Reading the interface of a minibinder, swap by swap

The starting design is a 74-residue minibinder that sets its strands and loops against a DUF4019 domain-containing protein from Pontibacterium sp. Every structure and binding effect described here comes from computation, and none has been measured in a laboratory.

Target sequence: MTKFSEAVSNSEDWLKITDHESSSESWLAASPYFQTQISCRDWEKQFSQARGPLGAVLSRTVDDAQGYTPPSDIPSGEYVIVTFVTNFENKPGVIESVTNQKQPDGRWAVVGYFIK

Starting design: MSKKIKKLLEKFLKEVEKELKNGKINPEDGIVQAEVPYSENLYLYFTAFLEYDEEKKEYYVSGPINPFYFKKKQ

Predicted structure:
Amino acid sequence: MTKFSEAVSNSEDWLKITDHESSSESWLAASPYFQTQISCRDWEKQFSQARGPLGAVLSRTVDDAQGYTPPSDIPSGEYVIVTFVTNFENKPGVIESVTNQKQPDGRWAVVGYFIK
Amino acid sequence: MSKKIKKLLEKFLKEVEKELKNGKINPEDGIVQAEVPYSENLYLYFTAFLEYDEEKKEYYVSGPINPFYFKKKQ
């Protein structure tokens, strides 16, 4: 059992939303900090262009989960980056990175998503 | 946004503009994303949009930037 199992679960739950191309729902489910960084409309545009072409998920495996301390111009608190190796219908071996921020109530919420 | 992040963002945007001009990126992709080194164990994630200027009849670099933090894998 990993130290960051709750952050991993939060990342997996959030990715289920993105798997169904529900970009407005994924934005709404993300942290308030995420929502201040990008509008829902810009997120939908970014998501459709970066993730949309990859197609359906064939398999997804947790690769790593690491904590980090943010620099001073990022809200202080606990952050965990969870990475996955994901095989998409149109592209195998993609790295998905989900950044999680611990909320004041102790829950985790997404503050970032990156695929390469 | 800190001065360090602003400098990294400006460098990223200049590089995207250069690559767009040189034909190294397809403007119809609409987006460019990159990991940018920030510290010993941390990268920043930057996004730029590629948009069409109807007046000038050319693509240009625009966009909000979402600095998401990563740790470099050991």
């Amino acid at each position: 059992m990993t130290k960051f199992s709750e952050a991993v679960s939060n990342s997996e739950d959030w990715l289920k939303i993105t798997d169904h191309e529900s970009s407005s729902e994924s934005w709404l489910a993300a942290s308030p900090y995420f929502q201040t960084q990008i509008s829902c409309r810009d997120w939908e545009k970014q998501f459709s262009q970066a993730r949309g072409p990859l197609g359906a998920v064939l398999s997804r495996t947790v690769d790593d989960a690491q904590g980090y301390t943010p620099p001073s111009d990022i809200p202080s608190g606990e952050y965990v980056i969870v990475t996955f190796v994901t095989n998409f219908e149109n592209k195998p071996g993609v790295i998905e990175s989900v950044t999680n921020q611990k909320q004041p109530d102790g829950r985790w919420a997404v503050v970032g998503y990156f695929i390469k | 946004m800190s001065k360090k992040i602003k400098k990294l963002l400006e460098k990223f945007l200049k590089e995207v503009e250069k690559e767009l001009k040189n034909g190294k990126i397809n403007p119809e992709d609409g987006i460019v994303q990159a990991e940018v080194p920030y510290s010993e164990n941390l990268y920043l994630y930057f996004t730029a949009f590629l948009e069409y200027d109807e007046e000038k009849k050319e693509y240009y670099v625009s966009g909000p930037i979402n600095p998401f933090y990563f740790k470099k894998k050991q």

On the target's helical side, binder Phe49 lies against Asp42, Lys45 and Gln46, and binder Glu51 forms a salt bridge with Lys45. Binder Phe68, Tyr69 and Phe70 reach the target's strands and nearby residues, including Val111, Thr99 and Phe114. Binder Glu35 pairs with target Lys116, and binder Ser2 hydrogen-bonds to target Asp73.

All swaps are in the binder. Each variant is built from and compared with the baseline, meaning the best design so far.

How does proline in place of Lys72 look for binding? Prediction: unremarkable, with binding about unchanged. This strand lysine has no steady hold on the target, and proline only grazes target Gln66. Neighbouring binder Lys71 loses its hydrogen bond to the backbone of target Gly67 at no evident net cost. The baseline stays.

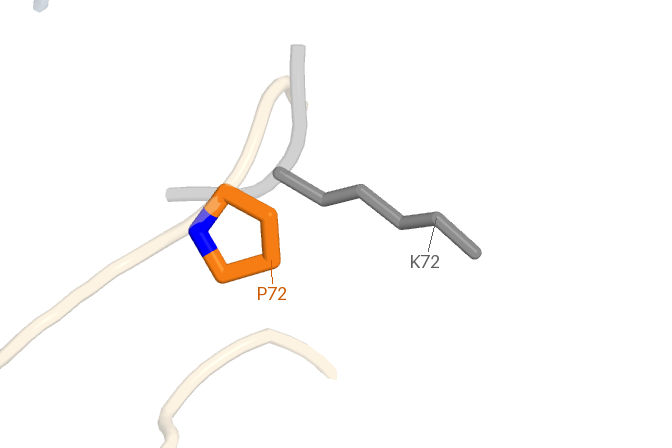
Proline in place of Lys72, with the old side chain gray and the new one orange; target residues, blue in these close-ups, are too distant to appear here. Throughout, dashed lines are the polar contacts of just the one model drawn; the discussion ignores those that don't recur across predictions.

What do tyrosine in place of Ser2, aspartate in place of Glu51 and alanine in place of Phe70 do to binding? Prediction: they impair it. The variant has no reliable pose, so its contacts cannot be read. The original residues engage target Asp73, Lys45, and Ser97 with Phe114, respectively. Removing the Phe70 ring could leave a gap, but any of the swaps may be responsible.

_____

=== Try it ===
Print the data exactly as written, dropping any images it holds.

=== Solution to this problem ===
Reading the interface of a minibinder, swap by swap

The starting design is a 74-residue minibinder that sets its strands and loops against a DUF4019 domain-containing protein from Pontibacterium sp. Every structure and binding effect described here comes from computation, and none has been measured in a laboratory.

Target sequence: MTKFSEAVSNSEDWLKITDHESSSESWLAASPYFQTQISCRDWEKQFSQARGPLGAVLSRTVDDAQGYTPPSDIPSGEYVIVTFVTNFENKPGVIESVTNQKQPDGRWAVVGYFIK

Starting design: MSKKIKKLLEKFLKEVEKELKNGKINPEDGIVQAEVPYSENLYLYFTAFLEYDEEKKEYYVSGPINPFYFKKKQ

Predicted structure:
Amino acid sequence: MTKFSEAVSNSEDWLKITDHESSSESWLAASPYFQTQISCRDWEKQFSQARGPLGAVLSRTVDDAQGYTPPSDIPSGEYVIVTFVTNFENKPGVIESVTNQKQPDGRWAVVGYFIK
Amino acid sequence: MSKKIKKLLEKFLKEVEKELKNGKINPEDGIVQAEVPYSENLYLYFTAFLEYDEEKKEYYVSGPINPFYFKKKQ
């Protein structure tokens, strides 16, 4: 059992939303900090262009989960980056990175998503 | 946004503009994303949009930037 199992679960739950191309729902489910960084409309545009072409998920495996301390111009608190190796219908071996921020109530919420 | 992040963002945007001009990126992709080194164990994630200027009849670099933090894998 990993130290960051709750952050991993939060990342997996959030990715289920993105798997169904529900970009407005994924934005709404993300942290308030995420929502201040990008509008829902810009997120939908970014998501459709970066993730949309990859197609359906064939398999997804947790690769790593690491904590980090943010620099001073990022809200202080606990952050965990969870990475996955994901095989998409149109592209195998993609790295998905989900950044999680611990909320004041102790829950985790997404503050970032990156695929390469 | 800190001065360090602003400098990294400006460098990223200049590089995207250069690559767009040189034909190294397809403007119809609409987006460019990159990991940018920030510290010993941390990268920043930057996004730029590629948009069409109807007046000038050319693509240009625009966009909000979402600095998401990563740790470099050991």
């Amino acid at each position: 059992m990993t130290k960051f199992s709750e952050a991993v679960s939060n990342s997996e739950d959030w990715l289920k939303i993105t798997d169904h191309e529900s970009s407005s729902e994924s934005w709404l489910a993300a942290s308030p900090y995420f929502q201040t960084q990008i509008s829902c409309r810009d997120w939908e545009k970014q998501f459709s262009q970066a993730r949309g072409p990859l197609g359906a998920v064939l398999s997804r495996t947790v690769d790593d989960a690491q904590g980090y301390t943010p620099p001073s111009d990022i809200p202080s608190g606990e952050y965990v980056i969870v990475t996955f190796v994901t095989n998409f219908e149109n592209k195998p071996g993609v790295i998905e990175s989900v950044t999680n921020q611990k909320q004041p109530d102790g829950r985790w919420a997404v503050v970032g998503y990156f695929i390469k | 946004m800190s001065k360090k992040i602003k400098k990294l963002l400006e460098k990223f945007l200049k590089e995207v503009e250069k690559e767009l001009k040189n034909g190294k990126i397809n403007p119809e992709d609409g987006i460019v994303q990159a990991e940018v080194p920030y510290s010993e164990n941390l990268y920043l994630y930057f996004t730029a949009f590629l948009e069409y200027d109807e007046e000038k009849k050319e693509y240009y670099v625009s966009g909000p930037i979402n600095p998401f933090y990563f740790k470099k894998k050991q």

On the target's helical side, binder Phe49 lies against Asp42, Lys45 and Gln46, and binder Glu51 forms a salt bridge with Lys45. Binder Phe68, Tyr69 and Phe70 reach the target's strands and nearby residues, including Val111, Thr99 and Phe114. Binder Glu35 pairs with target Lys116, and binder Ser2 hydrogen-bonds to target Asp73.

All swaps are in the binder. Each variant is built from and compared with the baseline, meaning the best design so far.

How does proline in place of Lys72 look for binding? Prediction: unremarkable, with binding about unchanged. This strand lysine has no steady hold on the target, and proline only grazes target Gln66. Neighbouring binder Lys71 loses its hydrogen bond to the backbone of target Gly67 at no evident net cost. The baseline stays.

Proline in place of Lys72, with the old side chain gray and the new one orange; target residues, blue in these close-ups, are too distant to appear here. Throughout, dashed lines are the polar contacts of just the one model drawn; the discussion ignores those that don't recur across predictions.

What do tyrosine in place of Ser2, aspartate in place of Glu51 and alanine in place of Phe70 do to binding? Prediction: they impair it. The variant has no reliable pose, so its contacts cannot be read. The original residues engage target Asp73, Lys45, and Ser97 with Phe114, respectively. Removing the Phe70 ring could leave a gap, but any of the swaps may be responsible.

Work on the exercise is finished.